Introduction: Caspase recruitment domain-containing protein 9 (CARD9) deficiency is classically characterized by chronic mucocutaneous candidiasis (CMC) and invasive Candida infections, including central nervous system (CNS) disease. Susceptibility to mycobacterial infection has not been considered a defining feature of CARD9 deficiency.

Methods: We describe a patient with a typical clinical phenotype of CARD9 deficiency associated with compound heterozygous variants in CARD9, initially presenting with CMC and later manifesting CNS candidiasis, complicated by a concurrent CNS infection caused by Mycobacterium intracellulare. This unexpected finding prompted detailed immunological analyses to determine whether the mycobacterial infection represented a coincidental event or reflected an underlying susceptibility.

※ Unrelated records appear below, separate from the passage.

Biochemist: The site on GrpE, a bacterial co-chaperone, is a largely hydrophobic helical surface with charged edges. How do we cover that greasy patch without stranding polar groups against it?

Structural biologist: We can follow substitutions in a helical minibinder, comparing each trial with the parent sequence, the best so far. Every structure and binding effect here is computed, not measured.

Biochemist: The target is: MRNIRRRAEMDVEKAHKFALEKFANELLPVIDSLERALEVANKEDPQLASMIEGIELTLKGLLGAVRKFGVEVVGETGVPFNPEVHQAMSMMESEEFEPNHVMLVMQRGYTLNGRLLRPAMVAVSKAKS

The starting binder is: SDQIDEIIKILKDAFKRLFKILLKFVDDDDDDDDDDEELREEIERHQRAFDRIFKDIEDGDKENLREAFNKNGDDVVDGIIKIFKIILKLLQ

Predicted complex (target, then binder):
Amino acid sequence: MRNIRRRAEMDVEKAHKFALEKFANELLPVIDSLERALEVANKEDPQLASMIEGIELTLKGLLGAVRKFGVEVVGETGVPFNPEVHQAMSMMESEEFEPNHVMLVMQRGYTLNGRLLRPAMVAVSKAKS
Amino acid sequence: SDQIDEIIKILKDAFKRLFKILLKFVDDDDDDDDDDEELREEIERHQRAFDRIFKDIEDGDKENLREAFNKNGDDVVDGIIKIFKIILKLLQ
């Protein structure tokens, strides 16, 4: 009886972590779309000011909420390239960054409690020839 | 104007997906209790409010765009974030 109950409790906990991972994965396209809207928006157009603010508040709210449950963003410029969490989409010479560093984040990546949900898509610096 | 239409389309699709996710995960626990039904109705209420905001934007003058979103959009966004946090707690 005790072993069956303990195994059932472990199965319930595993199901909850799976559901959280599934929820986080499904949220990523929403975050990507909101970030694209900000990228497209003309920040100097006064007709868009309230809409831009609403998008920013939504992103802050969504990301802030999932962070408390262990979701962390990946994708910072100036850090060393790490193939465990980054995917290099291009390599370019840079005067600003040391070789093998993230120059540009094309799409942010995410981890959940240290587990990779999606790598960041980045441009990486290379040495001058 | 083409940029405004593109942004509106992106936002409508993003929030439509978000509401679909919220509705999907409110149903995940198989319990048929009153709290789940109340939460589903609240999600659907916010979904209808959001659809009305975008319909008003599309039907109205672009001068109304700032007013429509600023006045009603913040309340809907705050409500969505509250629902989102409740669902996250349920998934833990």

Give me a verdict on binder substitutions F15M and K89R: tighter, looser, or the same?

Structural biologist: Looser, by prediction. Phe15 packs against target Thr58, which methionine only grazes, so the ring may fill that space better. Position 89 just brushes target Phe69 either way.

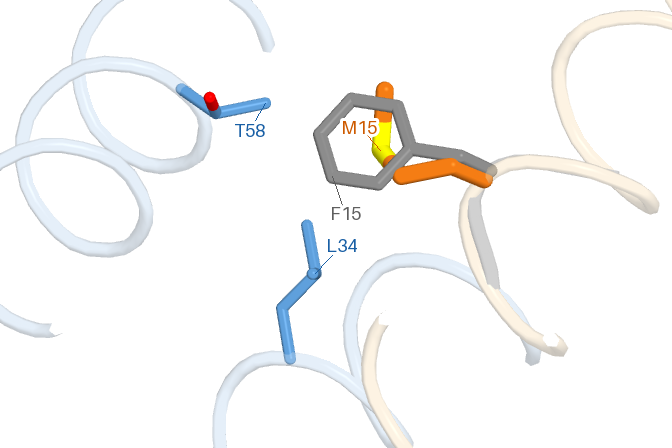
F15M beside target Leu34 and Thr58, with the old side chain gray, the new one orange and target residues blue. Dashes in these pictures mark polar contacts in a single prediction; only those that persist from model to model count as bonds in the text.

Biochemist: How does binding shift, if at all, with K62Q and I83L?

Results: Immunological studies demonstrated preserved neutrophil nicotinamide adenine dinucleotide phosphate (NADPH) oxidase-dependent reactive oxygen species production, whereas bactericidal/permeability-increasing protein (BPI) was uniquely and markedly reduced among neutrophil antimicrobial proteins. In parallel, monocyte-derived dendritic cells exhibited impaired tumor necrosis factor-α (TNF-α) production in response to mycobacterial stimulation, suggesting impaired cytokine responses downstream of CARD9.

Conclusion: These findings suggest that impaired dendritic cell cytokine responses to mycobacteria, together with markedly reduced neutrophil BPI content, may have contributed to the development of M. intracellulare infection in this patient. Our study highlights a potential mechanism underlying susceptibility to mycobacterial infection in CARD9 deficiency.